## EXERCISE INPUT
============

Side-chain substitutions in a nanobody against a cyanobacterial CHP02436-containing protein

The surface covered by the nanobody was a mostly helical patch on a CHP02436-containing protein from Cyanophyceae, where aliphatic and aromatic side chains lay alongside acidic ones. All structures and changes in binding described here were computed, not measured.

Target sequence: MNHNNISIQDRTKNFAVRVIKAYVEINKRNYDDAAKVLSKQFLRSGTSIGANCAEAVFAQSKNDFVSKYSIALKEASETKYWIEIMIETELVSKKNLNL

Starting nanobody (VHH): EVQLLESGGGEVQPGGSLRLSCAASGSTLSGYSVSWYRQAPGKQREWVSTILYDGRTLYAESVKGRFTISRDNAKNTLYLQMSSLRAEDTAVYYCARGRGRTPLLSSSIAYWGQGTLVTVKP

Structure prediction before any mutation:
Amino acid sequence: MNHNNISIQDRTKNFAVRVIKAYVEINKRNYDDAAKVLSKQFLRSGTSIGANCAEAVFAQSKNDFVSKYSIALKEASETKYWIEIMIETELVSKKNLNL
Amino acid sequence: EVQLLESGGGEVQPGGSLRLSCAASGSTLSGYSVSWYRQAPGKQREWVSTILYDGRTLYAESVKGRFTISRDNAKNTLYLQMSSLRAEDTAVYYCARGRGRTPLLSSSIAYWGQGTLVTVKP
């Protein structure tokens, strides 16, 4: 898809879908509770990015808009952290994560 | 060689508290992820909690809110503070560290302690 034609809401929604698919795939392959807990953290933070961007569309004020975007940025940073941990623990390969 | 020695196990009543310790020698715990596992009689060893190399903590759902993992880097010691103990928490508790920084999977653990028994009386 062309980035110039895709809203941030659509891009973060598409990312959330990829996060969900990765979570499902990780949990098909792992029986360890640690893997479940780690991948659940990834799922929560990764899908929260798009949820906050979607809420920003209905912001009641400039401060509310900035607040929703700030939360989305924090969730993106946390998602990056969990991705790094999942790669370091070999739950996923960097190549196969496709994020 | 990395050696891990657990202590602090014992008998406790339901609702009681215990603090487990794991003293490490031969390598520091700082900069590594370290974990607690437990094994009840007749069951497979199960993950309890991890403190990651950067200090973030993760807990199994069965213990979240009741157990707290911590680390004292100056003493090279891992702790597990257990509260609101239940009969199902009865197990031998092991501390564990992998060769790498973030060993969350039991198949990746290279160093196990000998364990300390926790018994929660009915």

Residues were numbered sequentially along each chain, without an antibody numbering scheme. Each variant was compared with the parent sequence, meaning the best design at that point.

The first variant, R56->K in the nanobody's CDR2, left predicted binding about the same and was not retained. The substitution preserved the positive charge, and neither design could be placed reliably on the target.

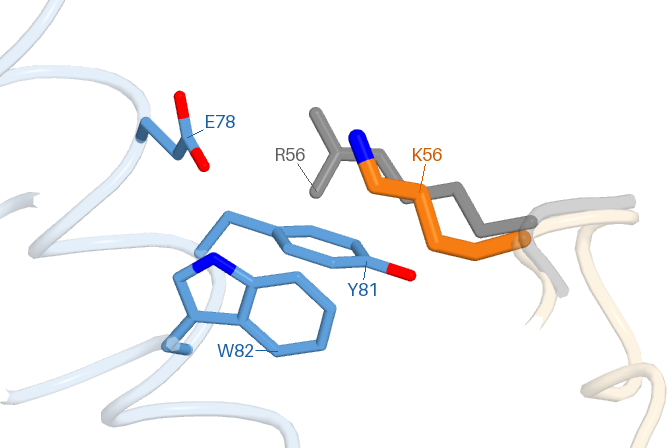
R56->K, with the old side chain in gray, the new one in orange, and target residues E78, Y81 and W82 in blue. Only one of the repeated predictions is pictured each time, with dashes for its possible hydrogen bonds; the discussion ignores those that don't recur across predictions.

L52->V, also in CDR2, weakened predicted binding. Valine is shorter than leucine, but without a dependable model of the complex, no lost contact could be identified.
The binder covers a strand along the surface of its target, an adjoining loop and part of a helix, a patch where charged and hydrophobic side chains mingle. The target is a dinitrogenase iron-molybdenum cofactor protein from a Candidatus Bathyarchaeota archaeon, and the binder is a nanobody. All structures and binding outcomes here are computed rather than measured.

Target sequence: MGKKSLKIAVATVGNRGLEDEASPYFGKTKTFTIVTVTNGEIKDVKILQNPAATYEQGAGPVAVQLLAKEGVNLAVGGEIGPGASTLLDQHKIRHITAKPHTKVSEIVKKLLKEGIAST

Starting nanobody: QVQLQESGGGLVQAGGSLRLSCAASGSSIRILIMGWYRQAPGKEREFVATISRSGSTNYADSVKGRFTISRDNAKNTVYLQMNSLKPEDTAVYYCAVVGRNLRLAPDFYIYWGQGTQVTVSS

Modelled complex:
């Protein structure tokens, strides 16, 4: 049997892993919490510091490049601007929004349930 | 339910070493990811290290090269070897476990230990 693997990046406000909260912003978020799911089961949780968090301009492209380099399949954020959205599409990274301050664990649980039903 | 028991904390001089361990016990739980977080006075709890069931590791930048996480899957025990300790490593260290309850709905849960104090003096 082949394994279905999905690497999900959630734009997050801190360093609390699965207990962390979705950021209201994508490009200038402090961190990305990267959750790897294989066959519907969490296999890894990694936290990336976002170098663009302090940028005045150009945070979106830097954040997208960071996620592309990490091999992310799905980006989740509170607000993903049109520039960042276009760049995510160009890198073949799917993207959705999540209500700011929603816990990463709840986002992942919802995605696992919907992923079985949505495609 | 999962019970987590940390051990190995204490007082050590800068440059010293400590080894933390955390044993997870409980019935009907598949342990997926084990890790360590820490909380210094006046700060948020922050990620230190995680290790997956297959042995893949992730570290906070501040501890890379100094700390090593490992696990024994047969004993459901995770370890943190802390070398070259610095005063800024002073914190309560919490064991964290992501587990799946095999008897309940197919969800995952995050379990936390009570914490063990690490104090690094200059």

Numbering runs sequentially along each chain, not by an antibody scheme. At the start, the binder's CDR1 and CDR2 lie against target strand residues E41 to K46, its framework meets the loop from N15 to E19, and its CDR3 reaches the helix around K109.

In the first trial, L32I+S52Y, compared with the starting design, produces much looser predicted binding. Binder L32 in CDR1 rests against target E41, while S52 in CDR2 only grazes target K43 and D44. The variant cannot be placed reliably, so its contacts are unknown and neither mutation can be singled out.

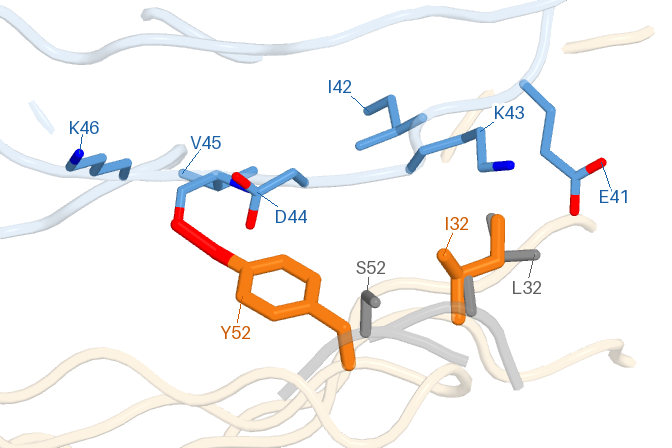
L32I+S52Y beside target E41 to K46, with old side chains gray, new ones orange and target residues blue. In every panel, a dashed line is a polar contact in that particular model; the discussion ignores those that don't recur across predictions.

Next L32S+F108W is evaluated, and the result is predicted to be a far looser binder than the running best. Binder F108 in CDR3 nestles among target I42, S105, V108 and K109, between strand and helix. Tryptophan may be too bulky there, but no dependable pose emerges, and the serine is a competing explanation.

============

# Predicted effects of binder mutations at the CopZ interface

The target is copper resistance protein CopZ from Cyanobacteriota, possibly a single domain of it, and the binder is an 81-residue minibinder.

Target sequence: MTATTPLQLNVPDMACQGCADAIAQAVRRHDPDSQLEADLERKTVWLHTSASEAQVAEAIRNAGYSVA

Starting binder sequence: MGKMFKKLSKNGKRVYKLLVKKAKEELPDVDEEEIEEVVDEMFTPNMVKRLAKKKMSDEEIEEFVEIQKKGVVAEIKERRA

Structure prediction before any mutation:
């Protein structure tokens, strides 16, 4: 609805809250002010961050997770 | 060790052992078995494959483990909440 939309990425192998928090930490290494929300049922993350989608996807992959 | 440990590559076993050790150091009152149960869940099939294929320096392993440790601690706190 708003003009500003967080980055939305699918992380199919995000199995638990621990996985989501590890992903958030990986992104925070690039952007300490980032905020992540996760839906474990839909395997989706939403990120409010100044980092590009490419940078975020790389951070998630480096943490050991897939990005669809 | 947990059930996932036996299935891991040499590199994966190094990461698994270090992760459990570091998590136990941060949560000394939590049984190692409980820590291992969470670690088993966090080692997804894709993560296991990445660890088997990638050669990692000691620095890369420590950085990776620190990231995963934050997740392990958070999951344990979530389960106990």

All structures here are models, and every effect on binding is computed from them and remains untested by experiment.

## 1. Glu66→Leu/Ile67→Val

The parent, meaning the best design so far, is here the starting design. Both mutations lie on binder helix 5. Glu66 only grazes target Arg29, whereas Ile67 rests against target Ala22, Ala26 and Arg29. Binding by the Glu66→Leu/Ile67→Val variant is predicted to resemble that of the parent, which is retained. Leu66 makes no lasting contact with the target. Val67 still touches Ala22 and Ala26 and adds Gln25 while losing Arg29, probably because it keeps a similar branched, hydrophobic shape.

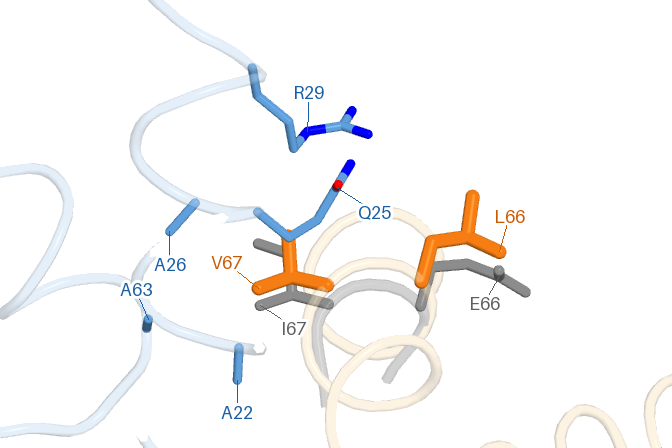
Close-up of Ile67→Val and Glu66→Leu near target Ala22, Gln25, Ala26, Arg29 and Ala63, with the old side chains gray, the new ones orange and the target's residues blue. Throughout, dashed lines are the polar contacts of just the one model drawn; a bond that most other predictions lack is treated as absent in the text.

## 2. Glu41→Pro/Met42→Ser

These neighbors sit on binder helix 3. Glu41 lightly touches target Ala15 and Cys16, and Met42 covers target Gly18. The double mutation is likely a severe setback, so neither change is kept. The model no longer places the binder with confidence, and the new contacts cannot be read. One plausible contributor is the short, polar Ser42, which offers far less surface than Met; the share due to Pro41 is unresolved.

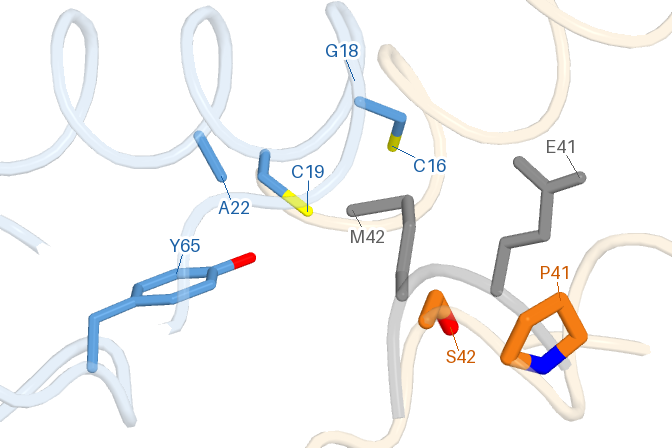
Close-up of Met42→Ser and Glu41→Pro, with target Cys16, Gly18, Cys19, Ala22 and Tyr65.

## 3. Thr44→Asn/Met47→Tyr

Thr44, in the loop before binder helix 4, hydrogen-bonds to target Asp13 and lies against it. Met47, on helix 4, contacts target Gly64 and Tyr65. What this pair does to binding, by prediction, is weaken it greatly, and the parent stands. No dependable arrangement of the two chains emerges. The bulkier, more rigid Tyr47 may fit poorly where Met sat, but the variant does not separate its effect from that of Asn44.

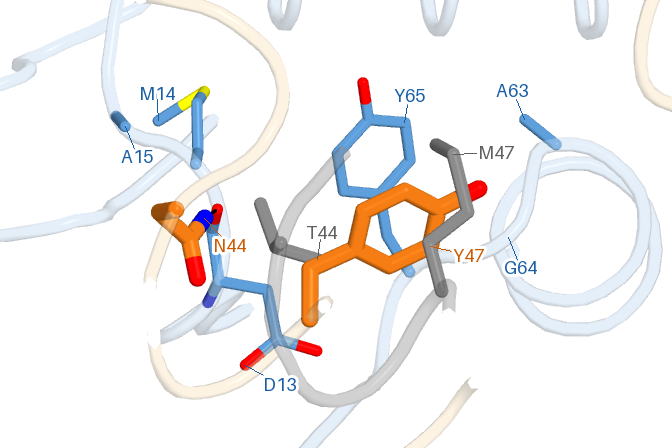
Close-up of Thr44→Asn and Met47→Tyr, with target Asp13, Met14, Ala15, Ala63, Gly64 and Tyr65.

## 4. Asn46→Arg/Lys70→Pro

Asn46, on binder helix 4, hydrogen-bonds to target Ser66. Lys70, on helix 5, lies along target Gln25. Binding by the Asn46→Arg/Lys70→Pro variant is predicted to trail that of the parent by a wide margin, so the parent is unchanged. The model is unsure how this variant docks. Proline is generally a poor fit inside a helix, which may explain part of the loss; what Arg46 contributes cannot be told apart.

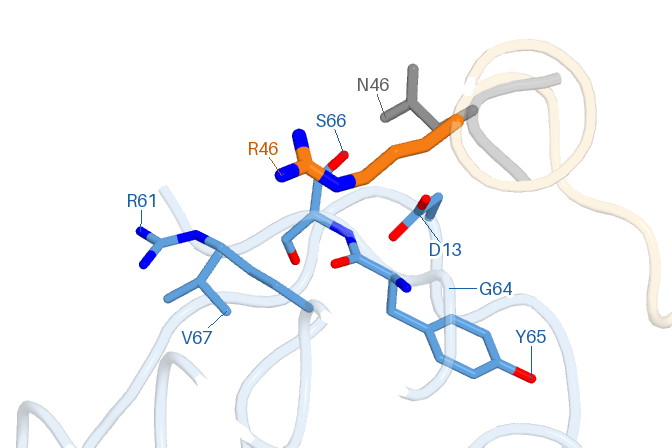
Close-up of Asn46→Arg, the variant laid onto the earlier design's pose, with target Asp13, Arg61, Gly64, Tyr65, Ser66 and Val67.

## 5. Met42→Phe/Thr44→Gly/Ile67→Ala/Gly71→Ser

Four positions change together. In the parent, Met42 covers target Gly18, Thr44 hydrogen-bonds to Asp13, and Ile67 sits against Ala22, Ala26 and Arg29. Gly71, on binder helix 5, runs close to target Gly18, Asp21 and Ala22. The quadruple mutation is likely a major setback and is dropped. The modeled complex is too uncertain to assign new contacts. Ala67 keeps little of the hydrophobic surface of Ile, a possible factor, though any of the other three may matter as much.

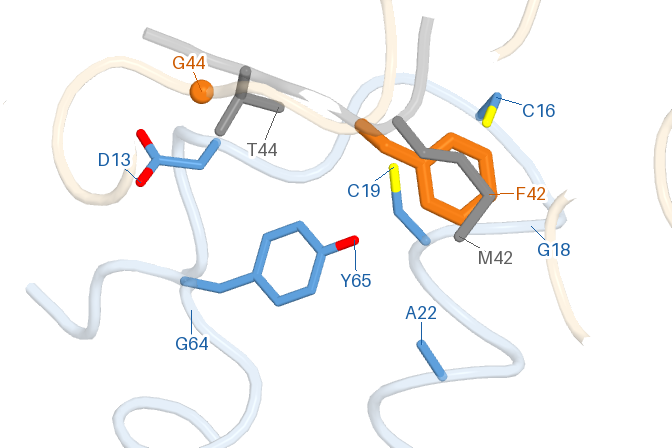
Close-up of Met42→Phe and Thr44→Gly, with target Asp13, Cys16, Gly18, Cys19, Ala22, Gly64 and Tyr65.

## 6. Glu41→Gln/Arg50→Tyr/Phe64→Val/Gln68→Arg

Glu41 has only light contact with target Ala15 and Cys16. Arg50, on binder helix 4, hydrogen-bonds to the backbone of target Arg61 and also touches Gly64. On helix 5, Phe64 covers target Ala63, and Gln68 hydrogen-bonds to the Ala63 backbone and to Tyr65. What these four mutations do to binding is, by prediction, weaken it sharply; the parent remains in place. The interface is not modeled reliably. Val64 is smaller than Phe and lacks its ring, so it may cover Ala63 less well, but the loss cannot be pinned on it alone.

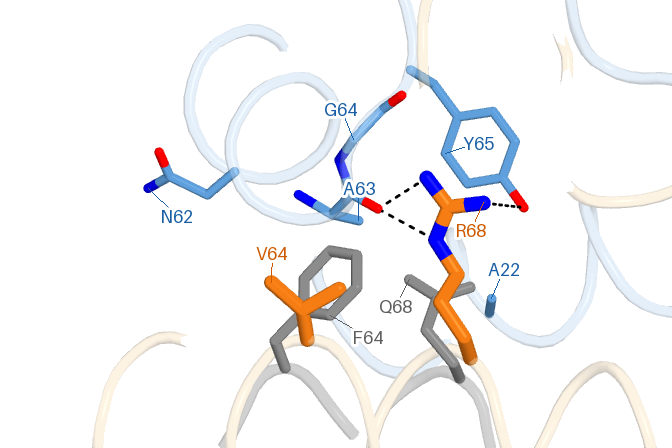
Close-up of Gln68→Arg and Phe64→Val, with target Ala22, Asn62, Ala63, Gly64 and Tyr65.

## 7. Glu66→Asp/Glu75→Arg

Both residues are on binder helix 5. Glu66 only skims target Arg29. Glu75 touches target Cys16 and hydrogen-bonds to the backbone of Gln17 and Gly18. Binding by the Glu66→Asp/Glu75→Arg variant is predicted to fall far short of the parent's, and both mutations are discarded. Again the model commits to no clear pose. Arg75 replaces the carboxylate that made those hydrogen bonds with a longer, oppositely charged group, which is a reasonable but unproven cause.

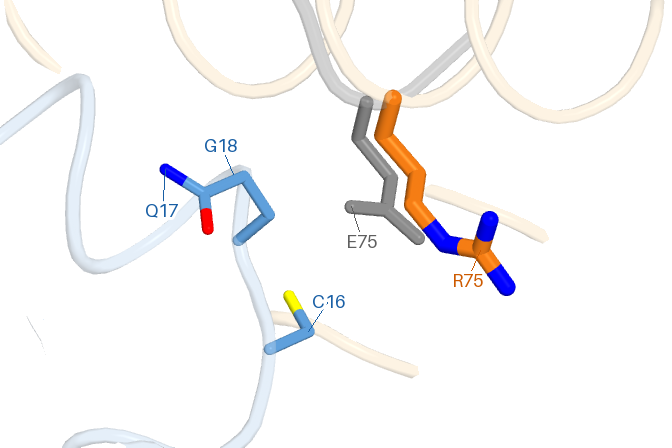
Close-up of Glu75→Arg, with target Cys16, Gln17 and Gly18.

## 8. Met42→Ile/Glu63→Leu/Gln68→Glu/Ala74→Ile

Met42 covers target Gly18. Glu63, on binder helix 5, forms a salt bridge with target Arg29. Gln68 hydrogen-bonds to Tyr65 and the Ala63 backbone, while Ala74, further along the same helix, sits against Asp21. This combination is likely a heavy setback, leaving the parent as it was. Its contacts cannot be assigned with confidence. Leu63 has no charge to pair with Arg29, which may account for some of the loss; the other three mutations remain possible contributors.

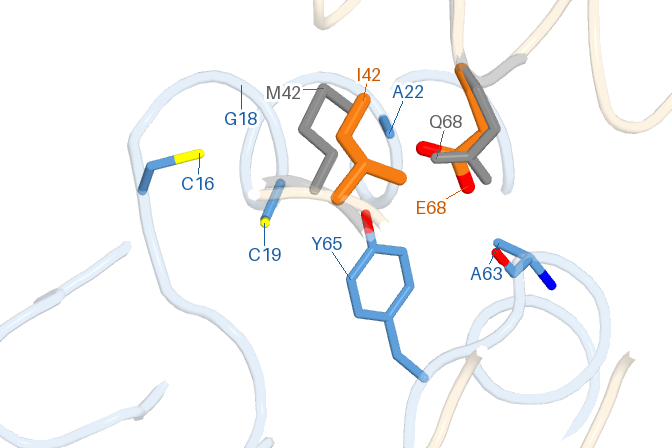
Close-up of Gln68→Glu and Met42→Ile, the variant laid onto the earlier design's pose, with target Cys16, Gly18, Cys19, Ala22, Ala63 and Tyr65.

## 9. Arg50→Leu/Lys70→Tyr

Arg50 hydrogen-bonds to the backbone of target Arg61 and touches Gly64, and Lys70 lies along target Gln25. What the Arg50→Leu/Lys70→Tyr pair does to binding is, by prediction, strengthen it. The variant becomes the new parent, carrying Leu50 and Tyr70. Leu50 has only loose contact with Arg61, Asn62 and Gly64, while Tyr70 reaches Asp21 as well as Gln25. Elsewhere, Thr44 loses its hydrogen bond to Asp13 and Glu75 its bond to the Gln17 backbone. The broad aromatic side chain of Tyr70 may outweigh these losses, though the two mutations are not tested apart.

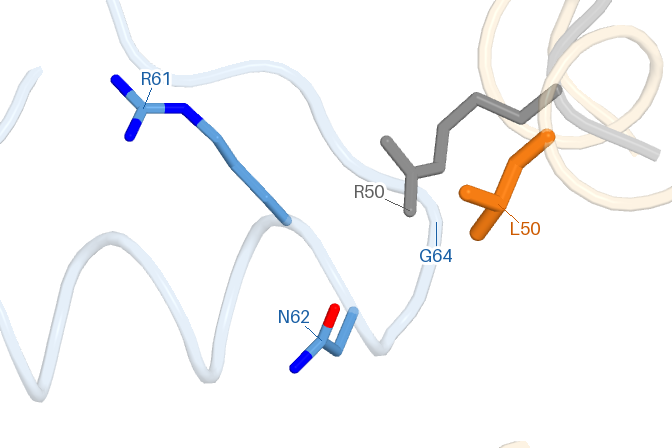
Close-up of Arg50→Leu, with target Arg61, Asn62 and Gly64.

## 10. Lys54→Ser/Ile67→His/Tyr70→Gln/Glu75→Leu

============

Count up the lines above in which the word "containing" appears, and give nothing but that count.

## COMPLETED EXERCISE
2